Stored records:
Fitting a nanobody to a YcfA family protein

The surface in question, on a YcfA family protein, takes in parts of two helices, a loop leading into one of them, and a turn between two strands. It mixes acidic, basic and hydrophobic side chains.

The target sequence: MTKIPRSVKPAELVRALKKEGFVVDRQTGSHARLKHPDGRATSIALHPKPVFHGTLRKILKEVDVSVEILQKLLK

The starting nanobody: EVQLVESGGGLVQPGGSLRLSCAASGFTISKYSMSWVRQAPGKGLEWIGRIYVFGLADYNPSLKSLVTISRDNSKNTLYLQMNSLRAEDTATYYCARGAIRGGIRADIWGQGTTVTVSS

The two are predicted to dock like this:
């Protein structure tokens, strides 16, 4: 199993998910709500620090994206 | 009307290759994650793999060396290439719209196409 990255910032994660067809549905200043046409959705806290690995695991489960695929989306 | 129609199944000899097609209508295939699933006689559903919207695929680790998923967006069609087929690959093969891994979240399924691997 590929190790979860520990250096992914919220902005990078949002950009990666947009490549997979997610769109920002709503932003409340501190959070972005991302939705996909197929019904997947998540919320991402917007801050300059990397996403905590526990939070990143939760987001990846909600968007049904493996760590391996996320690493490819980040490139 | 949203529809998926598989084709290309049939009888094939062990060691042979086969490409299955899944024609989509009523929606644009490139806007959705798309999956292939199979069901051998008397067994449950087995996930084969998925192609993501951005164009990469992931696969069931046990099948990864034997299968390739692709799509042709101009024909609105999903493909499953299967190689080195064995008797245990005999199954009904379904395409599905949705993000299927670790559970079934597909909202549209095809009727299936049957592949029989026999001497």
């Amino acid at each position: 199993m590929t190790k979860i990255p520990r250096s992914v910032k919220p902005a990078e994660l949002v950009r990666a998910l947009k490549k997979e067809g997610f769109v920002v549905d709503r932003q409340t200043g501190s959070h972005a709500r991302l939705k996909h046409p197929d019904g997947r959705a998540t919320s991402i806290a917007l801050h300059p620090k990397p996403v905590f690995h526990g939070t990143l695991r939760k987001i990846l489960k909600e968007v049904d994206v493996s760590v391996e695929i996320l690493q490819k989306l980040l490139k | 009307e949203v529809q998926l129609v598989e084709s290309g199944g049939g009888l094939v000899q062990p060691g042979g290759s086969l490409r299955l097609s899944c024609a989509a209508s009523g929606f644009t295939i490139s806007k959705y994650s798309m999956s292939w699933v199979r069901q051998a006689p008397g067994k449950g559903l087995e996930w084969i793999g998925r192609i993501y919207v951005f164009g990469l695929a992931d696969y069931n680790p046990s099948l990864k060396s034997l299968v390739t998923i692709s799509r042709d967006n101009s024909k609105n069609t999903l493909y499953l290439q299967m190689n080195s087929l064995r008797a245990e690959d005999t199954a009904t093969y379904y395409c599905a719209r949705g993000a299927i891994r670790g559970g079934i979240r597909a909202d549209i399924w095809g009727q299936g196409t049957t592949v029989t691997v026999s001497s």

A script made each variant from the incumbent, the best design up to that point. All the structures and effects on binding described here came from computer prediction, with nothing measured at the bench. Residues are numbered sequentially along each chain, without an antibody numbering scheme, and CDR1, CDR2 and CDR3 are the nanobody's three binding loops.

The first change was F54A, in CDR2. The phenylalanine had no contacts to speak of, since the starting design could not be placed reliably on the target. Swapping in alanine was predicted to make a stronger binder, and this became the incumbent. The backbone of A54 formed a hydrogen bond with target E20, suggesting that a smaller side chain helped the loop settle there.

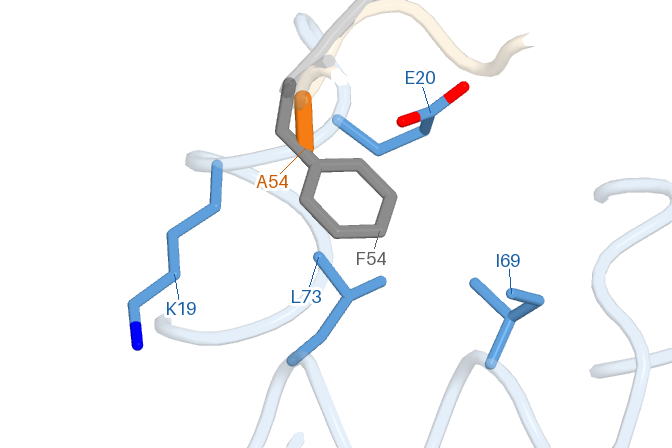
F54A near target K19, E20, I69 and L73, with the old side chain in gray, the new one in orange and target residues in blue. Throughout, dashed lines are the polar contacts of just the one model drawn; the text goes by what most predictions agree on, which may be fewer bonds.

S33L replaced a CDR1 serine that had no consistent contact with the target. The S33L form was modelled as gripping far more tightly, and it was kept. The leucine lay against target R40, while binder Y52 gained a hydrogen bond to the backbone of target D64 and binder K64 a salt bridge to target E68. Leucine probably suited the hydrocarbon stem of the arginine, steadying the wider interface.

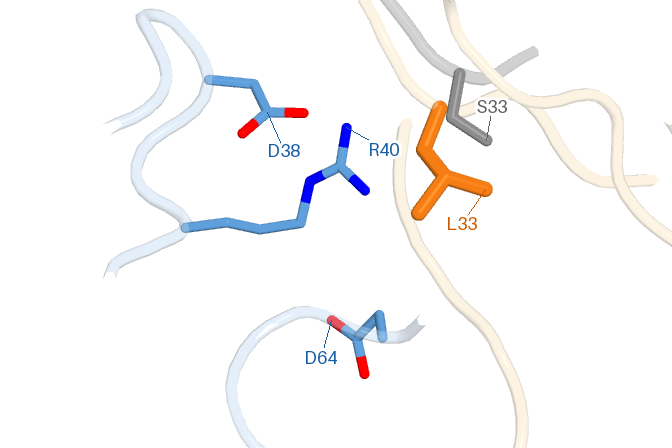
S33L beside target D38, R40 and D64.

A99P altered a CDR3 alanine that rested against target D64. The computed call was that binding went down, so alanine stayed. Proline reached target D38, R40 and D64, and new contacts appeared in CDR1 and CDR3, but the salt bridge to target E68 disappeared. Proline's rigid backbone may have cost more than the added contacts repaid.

What you will do:
Each record should be given again exactly, with no picture carried over.

Written reply:
Fitting a nanobody to a YcfA family protein

The surface in question, on a YcfA family protein, takes in parts of two helices, a loop leading into one of them, and a turn between two strands. It mixes acidic, basic and hydrophobic side chains.

The target sequence: MTKIPRSVKPAELVRALKKEGFVVDRQTGSHARLKHPDGRATSIALHPKPVFHGTLRKILKEVDVSVEILQKLLK

The starting nanobody: EVQLVESGGGLVQPGGSLRLSCAASGFTISKYSMSWVRQAPGKGLEWIGRIYVFGLADYNPSLKSLVTISRDNSKNTLYLQMNSLRAEDTATYYCARGAIRGGIRADIWGQGTTVTVSS

The two are predicted to dock like this:
């Protein structure tokens, strides 16, 4: 199993998910709500620090994206 | 009307290759994650793999060396290439719209196409 990255910032994660067809549905200043046409959705806290690995695991489960695929989306 | 129609199944000899097609209508295939699933006689559903919207695929680790998923967006069609087929690959093969891994979240399924691997 590929190790979860520990250096992914919220902005990078949002950009990666947009490549997979997610769109920002709503932003409340501190959070972005991302939705996909197929019904997947998540919320991402917007801050300059990397996403905590526990939070990143939760987001990846909600968007049904493996760590391996996320690493490819980040490139 | 949203529809998926598989084709290309049939009888094939062990060691042979086969490409299955899944024609989509009523929606644009490139806007959705798309999956292939199979069901051998008397067994449950087995996930084969998925192609993501951005164009990469992931696969069931046990099948990864034997299968390739692709799509042709101009024909609105999903493909499953299967190689080195064995008797245990005999199954009904379904395409599905949705993000299927670790559970079934597909909202549209095809009727299936049957592949029989026999001497």
């Amino acid at each position: 199993m590929t190790k979860i990255p520990r250096s992914v910032k919220p902005a990078e994660l949002v950009r990666a998910l947009k490549k997979e067809g997610f769109v920002v549905d709503r932003q409340t200043g501190s959070h972005a709500r991302l939705k996909h046409p197929d019904g997947r959705a998540t919320s991402i806290a917007l801050h300059p620090k990397p996403v905590f690995h526990g939070t990143l695991r939760k987001i990846l489960k909600e968007v049904d994206v493996s760590v391996e695929i996320l690493q490819k989306l980040l490139k | 009307e949203v529809q998926l129609v598989e084709s290309g199944g049939g009888l094939v000899q062990p060691g042979g290759s086969l490409r299955l097609s899944c024609a989509a209508s009523g929606f644009t295939i490139s806007k959705y994650s798309m999956s292939w699933v199979r069901q051998a006689p008397g067994k449950g559903l087995e996930w084969i793999g998925r192609i993501y919207v951005f164009g990469l695929a992931d696969y069931n680790p046990s099948l990864k060396s034997l299968v390739t998923i692709s799509r042709d967006n101009s024909k609105n069609t999903l493909y499953l290439q299967m190689n080195s087929l064995r008797a245990e690959d005999t199954a009904t093969y379904y395409c599905a719209r949705g993000a299927i891994r670790g559970g079934i979240r597909a909202d549209i399924w095809g009727q299936g196409t049957t592949v029989t691997v026999s001497s």

A script made each variant from the incumbent, the best design up to that point. All the structures and effects on binding described here came from computer prediction, with nothing measured at the bench. Residues are numbered sequentially along each chain, without an antibody numbering scheme, and CDR1, CDR2 and CDR3 are the nanobody's three binding loops.

The first change was F54A, in CDR2. The phenylalanine had no contacts to speak of, since the starting design could not be placed reliably on the target. Swapping in alanine was predicted to make a stronger binder, and this became the incumbent. The backbone of A54 formed a hydrogen bond with target E20, suggesting that a smaller side chain helped the loop settle there.

F54A near target K19, E20, I69 and L73, with the old side chain in gray, the new one in orange and target residues in blue. Throughout, dashed lines are the polar contacts of just the one model drawn; the text goes by what most predictions agree on, which may be fewer bonds.

S33L replaced a CDR1 serine that had no consistent contact with the target. The S33L form was modelled as gripping far more tightly, and it was kept. The leucine lay against target R40, while binder Y52 gained a hydrogen bond to the backbone of target D64 and binder K64 a salt bridge to target E68. Leucine probably suited the hydrocarbon stem of the arginine, steadying the wider interface.

S33L beside target D38, R40 and D64.

A99P altered a CDR3 alanine that rested against target D64. The computed call was that binding went down, so alanine stayed. Proline reached target D38, R40 and D64, and new contacts appeared in CDR1 and CDR3, but the salt bridge to target E68 disappeared. Proline's rigid backbone may have cost more than the added contacts repaid.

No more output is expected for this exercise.